If kindness is magic, gossip is….the opposite of that. Maybe dark magic? Anyway, besides the obvious fact that gossip is not cool, it’s also harmful to your career. You certainly don’t want to be remembered for talking bad about your co-workers. Dealing with office gossip can be a challenge, especially when someone else brings it up. You can’t exactly stand up and say what you’re doing is wrong without damaging co-worker relationships.
Most of us have been deeply affected by gossip at some point in our lives. I mean, all you have to do is think back to high school. When you’re dealing with office gossip, you need the right tools, so the workplace doesn’t turn into your old high school cafeteria. Read on to find out how to go about dealing with office gossip in a way that doesn’t cost you your next promotion.Dealing with Office Gossip? Our Best Tools to Get Through Without Losing a Promotion Click To Tweet
Think back to the last time you told someone something you shouldn’t have. It felt pretty gross, right? I would be surprised if any of us had memories of gossip we felt great about. When it gets down to it, gossip just makes you feel like an impostor.
When you’re in a situation where someone starts to gossip and you feel that bad feeling, you’ll be reminded to get out of that situation. Our bodies are made for fight or flight and there’s no reason we can’t apply that to gossip.
The icky feeling of being involved in gossip can trigger your best flight skills for a smooth exit or non-awkward transition.
Just because someone starts gossiping to you, doesn’t mean you have to get involved. The problem is that when we hear gossip, our first instinct is to gossip right back. We immediately think of the juiciest dirt we have or what our opinion on the matter is.
Lori Harder of the Earn Your Happy podcast says to this, “Gossip blocks your blessings.”
Instead of replying with your own gossip or your opinion on someone’s faults, talk back with love. When someone tells you something bad about someone, reply with something you admire about them.
For example, say your colleague starts talking about how annoying someone is. You could reply, “You know, whenever I think of [that person] I remember [insert compliment]. Or “Nah, [insert name] is awesome. Do you remember [insert compliment]?”
Gossip seems to take us back to high school where we didn’t talk back to gossip, but you’re in the real world now. You can disagree with someone in a friendly way.
In the long run, you want to become someone that people don’t want to gossip around. You want them to know that gossip isn’t your thing. Want to talk The Voice or New Girl? Sure. But gossip is a no.

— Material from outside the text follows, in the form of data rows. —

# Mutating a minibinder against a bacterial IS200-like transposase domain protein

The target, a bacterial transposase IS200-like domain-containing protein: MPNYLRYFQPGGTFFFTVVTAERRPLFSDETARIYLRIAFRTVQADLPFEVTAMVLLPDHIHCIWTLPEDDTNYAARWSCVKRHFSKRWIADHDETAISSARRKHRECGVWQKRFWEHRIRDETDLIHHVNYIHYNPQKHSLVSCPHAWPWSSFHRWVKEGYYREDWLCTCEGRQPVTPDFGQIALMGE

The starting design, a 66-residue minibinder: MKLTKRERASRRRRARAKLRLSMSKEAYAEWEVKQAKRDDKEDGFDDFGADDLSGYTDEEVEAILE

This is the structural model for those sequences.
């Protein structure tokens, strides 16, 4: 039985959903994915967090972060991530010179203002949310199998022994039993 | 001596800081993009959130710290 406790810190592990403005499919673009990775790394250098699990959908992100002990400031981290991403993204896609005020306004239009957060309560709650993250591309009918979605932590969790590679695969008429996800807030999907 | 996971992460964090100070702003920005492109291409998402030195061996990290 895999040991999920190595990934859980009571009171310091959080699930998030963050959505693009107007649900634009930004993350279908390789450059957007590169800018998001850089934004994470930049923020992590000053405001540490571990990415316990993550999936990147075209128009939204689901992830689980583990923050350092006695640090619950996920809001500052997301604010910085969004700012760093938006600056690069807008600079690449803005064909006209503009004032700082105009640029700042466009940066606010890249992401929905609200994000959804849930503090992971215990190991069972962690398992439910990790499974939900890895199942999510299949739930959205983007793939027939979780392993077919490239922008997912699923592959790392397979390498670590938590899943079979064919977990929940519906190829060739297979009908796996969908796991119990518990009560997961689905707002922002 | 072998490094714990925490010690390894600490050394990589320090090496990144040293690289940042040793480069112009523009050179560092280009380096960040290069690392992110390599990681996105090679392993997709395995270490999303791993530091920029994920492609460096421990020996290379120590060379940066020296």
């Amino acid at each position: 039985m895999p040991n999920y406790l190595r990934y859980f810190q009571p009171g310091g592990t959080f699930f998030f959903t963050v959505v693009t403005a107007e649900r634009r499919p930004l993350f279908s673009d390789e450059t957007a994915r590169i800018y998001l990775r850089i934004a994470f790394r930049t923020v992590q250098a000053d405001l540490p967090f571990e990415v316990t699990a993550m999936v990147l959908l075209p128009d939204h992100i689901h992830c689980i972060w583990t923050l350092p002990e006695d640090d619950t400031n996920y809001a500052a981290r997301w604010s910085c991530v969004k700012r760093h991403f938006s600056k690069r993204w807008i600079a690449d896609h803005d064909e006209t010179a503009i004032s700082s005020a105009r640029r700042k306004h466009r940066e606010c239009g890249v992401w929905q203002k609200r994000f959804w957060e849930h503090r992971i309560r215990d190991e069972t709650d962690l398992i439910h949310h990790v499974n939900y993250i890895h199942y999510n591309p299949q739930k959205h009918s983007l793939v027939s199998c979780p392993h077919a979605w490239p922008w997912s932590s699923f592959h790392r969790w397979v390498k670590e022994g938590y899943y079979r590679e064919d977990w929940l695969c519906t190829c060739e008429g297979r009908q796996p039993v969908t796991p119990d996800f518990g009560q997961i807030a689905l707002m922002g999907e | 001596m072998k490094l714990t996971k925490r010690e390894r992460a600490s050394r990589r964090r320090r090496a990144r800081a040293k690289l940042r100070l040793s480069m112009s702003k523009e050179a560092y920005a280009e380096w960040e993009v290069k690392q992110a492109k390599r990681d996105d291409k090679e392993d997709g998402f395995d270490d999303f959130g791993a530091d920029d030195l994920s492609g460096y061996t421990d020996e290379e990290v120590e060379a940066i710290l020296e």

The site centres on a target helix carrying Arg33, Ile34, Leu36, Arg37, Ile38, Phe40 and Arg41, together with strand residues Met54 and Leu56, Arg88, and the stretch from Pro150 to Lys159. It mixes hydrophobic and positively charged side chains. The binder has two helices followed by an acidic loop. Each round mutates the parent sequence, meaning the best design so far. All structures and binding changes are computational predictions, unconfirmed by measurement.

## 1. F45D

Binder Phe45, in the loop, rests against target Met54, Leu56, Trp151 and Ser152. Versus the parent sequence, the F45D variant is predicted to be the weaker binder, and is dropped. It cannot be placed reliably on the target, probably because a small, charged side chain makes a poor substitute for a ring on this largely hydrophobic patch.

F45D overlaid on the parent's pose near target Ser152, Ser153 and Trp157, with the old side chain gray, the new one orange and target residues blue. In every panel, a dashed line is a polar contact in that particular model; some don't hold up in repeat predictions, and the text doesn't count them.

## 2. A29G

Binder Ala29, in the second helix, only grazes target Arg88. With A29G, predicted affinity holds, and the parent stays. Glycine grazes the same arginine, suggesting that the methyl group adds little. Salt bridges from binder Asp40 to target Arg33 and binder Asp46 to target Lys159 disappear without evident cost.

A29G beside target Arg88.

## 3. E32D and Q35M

If you want to be irreplaceable in the office, gossip cannot be the thing you’re known for, so keep shutting it down.
Over time, your colleagues will figure out that you’re not going to be someone they vent about all their petty frustrations to.

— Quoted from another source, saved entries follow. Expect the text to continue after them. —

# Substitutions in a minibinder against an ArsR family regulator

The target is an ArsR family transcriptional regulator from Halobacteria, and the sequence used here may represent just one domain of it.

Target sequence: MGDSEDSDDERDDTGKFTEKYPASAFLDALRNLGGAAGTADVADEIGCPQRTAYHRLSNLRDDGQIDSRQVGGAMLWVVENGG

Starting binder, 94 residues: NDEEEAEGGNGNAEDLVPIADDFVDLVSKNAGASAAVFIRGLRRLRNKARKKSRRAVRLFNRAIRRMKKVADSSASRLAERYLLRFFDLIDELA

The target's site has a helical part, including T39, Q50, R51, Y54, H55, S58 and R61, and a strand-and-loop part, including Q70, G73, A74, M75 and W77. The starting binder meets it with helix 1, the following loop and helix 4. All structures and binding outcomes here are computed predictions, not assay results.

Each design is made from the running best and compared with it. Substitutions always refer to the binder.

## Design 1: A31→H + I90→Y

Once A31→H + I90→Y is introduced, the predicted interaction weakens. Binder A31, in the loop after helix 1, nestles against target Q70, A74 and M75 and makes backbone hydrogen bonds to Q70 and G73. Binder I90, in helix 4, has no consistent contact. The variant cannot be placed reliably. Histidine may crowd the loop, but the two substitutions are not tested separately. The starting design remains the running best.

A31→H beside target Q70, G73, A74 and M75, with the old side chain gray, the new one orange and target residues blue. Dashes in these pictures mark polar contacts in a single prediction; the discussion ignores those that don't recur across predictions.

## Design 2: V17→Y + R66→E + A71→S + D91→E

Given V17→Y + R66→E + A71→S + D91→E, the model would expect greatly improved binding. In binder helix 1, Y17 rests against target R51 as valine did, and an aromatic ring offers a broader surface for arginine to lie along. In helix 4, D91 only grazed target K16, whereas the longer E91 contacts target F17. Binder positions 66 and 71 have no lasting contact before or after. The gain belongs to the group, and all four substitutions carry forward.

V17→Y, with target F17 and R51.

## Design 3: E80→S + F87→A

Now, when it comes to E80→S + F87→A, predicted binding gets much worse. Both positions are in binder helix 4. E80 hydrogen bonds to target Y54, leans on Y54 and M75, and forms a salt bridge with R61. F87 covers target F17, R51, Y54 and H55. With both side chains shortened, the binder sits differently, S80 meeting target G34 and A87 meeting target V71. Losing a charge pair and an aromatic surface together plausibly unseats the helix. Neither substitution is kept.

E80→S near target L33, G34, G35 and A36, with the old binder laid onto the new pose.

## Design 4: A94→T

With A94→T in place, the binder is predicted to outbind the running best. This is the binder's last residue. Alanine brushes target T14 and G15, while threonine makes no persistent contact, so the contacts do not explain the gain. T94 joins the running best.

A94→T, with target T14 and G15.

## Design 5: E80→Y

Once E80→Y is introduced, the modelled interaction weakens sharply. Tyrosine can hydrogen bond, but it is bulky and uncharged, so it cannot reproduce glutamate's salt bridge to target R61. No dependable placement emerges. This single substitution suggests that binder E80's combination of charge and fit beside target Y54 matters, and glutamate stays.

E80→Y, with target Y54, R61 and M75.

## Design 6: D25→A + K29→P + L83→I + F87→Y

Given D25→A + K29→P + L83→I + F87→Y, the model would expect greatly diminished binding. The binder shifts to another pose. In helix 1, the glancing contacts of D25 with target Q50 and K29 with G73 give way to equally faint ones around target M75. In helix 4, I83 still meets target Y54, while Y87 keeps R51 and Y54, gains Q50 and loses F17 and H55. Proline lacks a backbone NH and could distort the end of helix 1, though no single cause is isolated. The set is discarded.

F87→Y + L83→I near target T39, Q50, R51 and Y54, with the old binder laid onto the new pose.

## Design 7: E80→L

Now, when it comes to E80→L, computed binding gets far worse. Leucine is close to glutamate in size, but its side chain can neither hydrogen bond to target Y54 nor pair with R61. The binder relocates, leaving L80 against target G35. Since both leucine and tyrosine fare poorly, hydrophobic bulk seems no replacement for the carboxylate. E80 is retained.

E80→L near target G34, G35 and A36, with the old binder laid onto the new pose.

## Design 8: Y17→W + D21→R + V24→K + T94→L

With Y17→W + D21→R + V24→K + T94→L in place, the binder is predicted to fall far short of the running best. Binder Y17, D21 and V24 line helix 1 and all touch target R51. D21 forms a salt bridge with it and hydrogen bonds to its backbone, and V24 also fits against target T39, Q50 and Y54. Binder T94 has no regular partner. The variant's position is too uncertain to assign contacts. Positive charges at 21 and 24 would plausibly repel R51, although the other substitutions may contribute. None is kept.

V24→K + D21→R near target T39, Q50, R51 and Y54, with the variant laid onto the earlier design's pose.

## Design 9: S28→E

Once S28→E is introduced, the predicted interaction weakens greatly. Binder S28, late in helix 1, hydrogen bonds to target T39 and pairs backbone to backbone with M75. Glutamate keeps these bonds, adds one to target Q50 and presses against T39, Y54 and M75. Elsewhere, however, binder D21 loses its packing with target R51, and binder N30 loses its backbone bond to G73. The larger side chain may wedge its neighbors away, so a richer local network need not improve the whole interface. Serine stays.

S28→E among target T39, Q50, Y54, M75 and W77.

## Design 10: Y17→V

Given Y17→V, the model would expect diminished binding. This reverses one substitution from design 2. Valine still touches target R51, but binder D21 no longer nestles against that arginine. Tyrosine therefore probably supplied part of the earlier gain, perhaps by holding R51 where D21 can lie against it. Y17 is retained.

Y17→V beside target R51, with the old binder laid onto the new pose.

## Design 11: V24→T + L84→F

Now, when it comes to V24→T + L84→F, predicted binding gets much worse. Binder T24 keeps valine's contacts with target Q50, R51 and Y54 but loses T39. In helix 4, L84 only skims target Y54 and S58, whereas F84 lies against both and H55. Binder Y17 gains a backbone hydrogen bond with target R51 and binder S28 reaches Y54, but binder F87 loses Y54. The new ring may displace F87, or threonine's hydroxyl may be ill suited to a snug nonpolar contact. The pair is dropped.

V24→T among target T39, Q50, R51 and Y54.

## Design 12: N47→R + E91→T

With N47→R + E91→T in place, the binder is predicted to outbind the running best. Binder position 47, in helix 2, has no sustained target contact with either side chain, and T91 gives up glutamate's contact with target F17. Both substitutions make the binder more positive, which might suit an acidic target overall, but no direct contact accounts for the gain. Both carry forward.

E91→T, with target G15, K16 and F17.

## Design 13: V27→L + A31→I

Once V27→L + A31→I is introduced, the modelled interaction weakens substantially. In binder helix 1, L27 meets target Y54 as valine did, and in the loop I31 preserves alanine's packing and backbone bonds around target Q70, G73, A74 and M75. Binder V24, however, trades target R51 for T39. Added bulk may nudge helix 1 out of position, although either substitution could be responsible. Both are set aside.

But no matter how annoying or wrong someone is, it’s never a good thing to talk bad about them. It’s just not your business.

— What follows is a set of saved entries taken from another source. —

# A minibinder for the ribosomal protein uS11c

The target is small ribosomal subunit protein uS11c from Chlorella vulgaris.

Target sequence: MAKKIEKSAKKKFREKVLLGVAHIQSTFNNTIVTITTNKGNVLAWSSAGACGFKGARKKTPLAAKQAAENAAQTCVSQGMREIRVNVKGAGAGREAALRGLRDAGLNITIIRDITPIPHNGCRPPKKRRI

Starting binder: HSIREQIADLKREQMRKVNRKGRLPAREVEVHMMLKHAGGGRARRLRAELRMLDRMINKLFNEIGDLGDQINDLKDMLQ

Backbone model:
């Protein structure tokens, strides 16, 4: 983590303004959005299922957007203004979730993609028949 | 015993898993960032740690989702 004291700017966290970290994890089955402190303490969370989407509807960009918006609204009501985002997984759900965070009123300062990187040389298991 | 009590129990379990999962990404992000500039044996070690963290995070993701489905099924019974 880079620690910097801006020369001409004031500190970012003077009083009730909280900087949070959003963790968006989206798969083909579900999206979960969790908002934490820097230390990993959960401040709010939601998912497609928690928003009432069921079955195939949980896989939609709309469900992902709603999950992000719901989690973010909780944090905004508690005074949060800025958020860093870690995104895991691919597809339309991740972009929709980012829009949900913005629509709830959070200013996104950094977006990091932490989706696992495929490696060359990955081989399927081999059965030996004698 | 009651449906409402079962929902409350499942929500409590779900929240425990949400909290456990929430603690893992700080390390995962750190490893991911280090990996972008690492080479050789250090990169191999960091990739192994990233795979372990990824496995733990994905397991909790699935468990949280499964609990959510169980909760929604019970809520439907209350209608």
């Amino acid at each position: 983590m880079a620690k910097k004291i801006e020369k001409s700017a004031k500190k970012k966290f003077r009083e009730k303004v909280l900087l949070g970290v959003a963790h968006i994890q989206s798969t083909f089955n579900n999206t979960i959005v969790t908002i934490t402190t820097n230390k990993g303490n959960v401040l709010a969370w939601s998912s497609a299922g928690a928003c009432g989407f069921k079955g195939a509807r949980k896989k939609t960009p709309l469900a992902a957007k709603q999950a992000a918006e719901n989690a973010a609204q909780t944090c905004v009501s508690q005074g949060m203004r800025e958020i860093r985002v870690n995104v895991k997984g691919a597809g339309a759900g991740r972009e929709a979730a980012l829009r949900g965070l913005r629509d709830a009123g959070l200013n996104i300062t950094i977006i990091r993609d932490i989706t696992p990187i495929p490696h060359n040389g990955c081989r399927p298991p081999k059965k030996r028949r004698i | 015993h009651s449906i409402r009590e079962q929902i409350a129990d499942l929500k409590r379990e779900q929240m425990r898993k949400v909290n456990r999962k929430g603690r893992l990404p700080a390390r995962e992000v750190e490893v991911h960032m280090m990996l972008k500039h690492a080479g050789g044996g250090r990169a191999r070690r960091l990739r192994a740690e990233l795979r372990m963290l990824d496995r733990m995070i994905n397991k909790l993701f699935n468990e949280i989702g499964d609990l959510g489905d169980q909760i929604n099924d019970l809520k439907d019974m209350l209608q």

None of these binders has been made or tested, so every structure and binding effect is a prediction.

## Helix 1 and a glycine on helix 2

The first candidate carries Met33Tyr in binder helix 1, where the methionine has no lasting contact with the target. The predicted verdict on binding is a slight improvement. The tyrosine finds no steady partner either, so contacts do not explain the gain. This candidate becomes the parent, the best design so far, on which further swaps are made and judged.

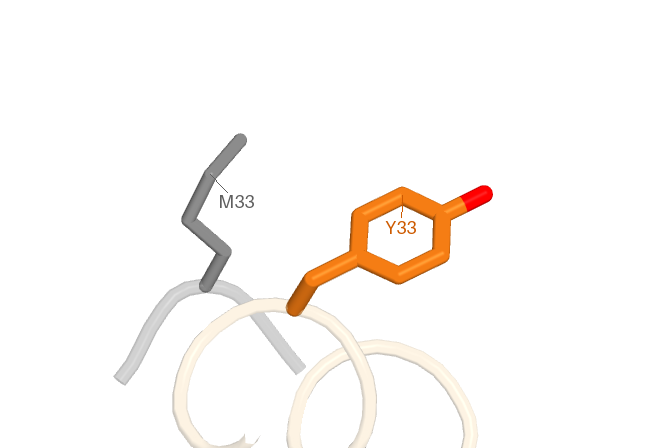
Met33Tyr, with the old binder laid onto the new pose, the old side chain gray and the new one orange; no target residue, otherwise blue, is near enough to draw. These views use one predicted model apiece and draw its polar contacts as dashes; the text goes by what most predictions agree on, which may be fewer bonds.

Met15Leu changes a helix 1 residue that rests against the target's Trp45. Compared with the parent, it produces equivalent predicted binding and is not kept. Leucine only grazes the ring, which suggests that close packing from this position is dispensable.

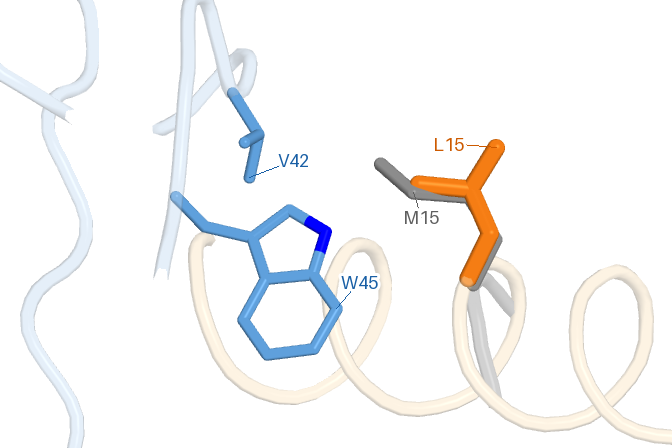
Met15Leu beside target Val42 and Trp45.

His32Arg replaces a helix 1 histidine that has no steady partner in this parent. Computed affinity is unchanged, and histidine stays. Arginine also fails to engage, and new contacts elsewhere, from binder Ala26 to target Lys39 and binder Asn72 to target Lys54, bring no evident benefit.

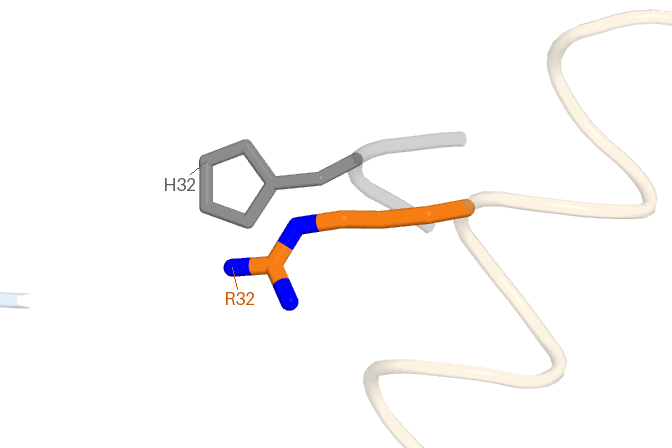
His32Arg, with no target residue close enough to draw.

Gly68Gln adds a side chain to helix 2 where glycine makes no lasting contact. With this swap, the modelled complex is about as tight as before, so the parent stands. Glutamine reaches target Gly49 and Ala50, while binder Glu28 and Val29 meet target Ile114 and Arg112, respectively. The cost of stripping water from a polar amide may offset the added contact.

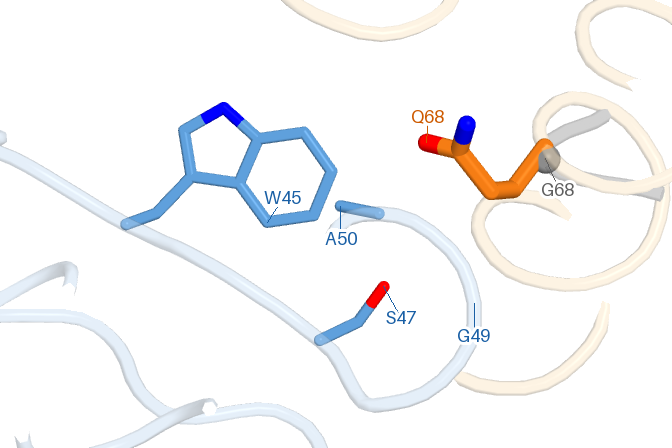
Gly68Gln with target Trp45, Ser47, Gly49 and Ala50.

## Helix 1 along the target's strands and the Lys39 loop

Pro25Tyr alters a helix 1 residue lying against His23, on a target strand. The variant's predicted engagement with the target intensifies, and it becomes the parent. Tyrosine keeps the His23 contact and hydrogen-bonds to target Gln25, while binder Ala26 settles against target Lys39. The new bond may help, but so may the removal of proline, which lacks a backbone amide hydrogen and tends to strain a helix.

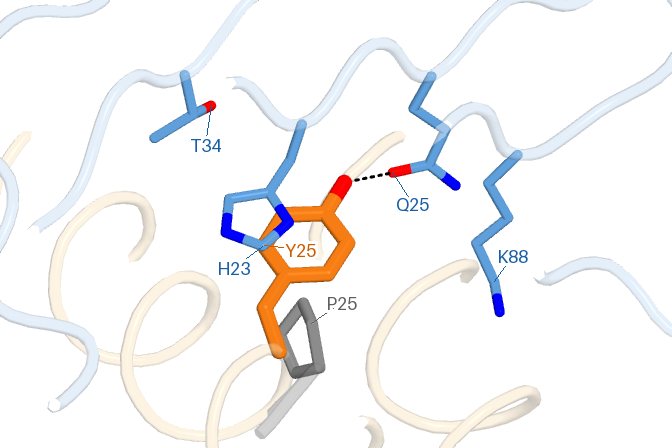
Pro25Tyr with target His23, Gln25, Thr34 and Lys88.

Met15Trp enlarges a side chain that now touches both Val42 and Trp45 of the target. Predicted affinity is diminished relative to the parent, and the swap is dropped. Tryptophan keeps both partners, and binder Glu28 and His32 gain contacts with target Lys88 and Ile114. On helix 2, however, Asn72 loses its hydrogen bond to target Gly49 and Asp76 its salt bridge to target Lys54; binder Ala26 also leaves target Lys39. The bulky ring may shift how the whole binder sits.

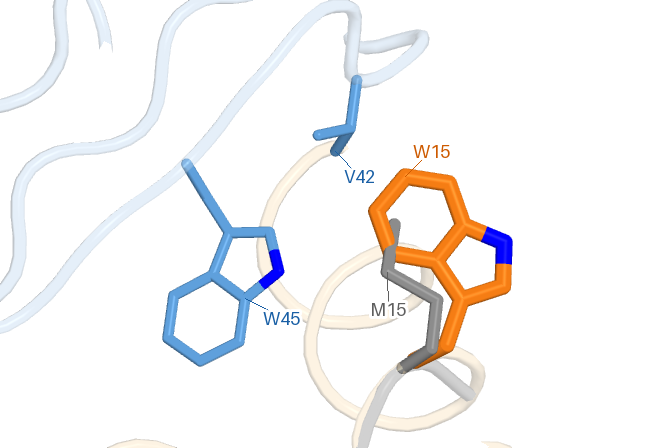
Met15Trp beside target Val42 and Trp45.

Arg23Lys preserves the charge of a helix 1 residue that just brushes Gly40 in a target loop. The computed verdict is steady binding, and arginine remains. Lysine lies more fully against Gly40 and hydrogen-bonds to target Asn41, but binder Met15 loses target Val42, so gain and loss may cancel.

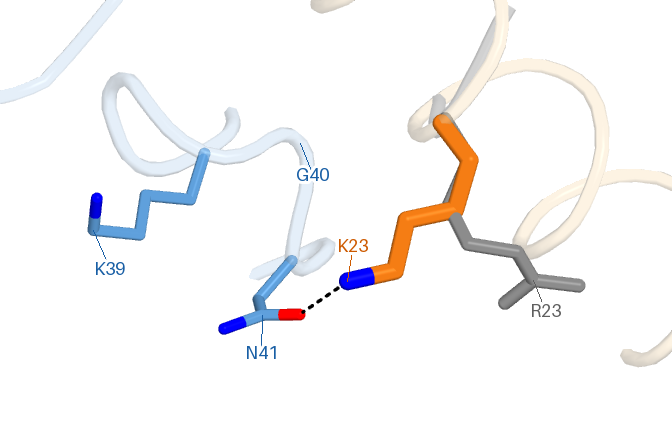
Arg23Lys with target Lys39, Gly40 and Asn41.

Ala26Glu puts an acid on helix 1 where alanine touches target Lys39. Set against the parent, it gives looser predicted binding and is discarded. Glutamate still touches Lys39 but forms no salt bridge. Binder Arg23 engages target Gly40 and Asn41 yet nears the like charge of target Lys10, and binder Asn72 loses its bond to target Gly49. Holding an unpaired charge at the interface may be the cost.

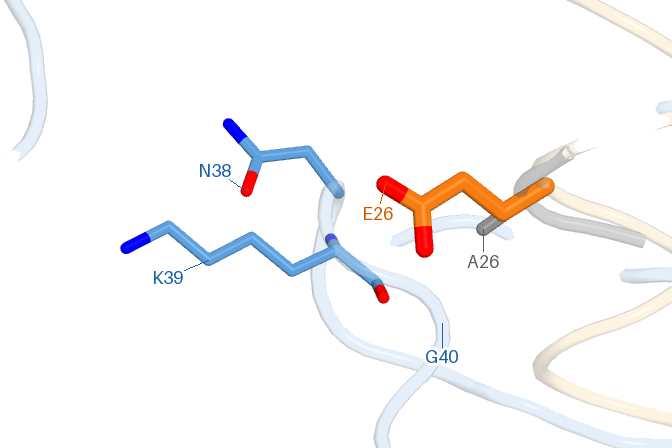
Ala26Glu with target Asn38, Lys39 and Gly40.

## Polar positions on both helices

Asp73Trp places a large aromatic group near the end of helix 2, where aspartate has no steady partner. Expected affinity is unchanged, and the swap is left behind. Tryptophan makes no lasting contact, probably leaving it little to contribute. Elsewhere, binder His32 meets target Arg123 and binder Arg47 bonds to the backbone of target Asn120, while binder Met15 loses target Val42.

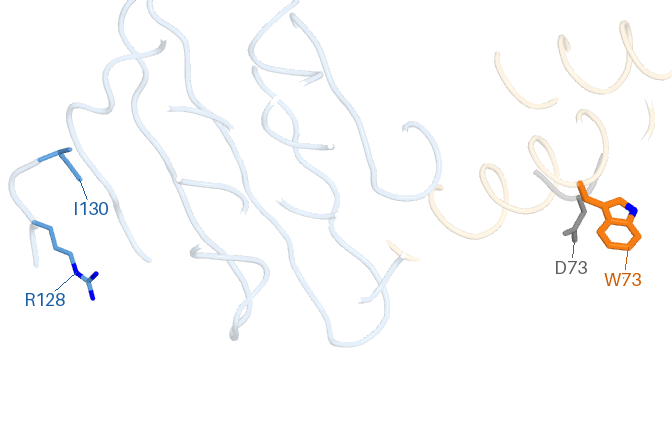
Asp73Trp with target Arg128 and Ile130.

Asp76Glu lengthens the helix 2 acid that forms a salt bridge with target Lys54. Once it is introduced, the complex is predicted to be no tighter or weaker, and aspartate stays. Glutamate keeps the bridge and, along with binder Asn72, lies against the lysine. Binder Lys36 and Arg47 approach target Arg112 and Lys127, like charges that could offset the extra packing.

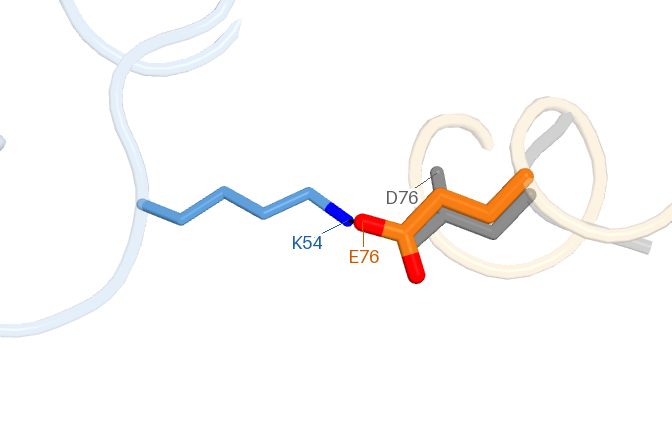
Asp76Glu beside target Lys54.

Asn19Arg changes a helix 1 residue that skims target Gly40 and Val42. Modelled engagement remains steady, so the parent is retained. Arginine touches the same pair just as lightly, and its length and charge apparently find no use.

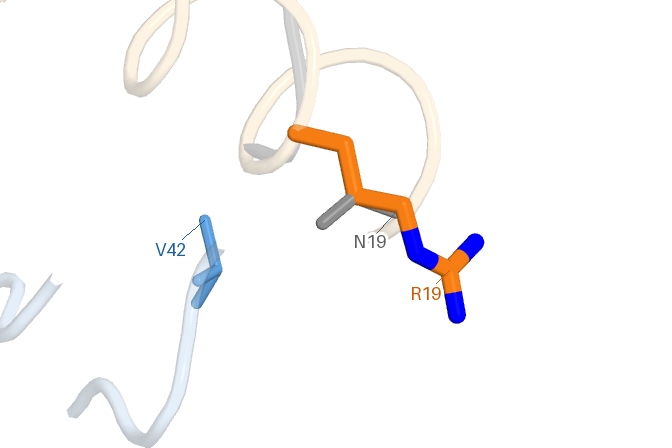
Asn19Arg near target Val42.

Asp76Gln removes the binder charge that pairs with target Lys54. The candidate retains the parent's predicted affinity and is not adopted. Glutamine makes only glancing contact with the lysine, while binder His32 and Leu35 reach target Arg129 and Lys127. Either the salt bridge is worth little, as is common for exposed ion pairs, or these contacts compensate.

So in these times, remind yourself that everyone is going through something really hard. You can look at your own life to know that’s true.
People go through challenges that you can’t see. So do you really want to be the person that puts them down when they’re going through something painful/depressing/terrible/hard?
I like to remember this especially when I don’t understand why someone would do something. We just don’t know their motives or what they could be going through that would make them do something mean or annoying, so we can’t judge.
The next hardest time not to gossip about someone is when they’ve gossiped about you. But remember this, it won’t change anything if you gossip back. What they say about you does not define you. It only reveals their true nature.
It’s not your business what other people think about you and it really doesn’t matter. The only time that I would consider doing something about this is if it could impact how your boss sees you.
When that happens, in your next 1-1 with your boss just tell them, “I don’t know if you heard about this [gossip], I wanted to make sure that you knew it isn’t true and it doesn’t affect my performance.” Case closed.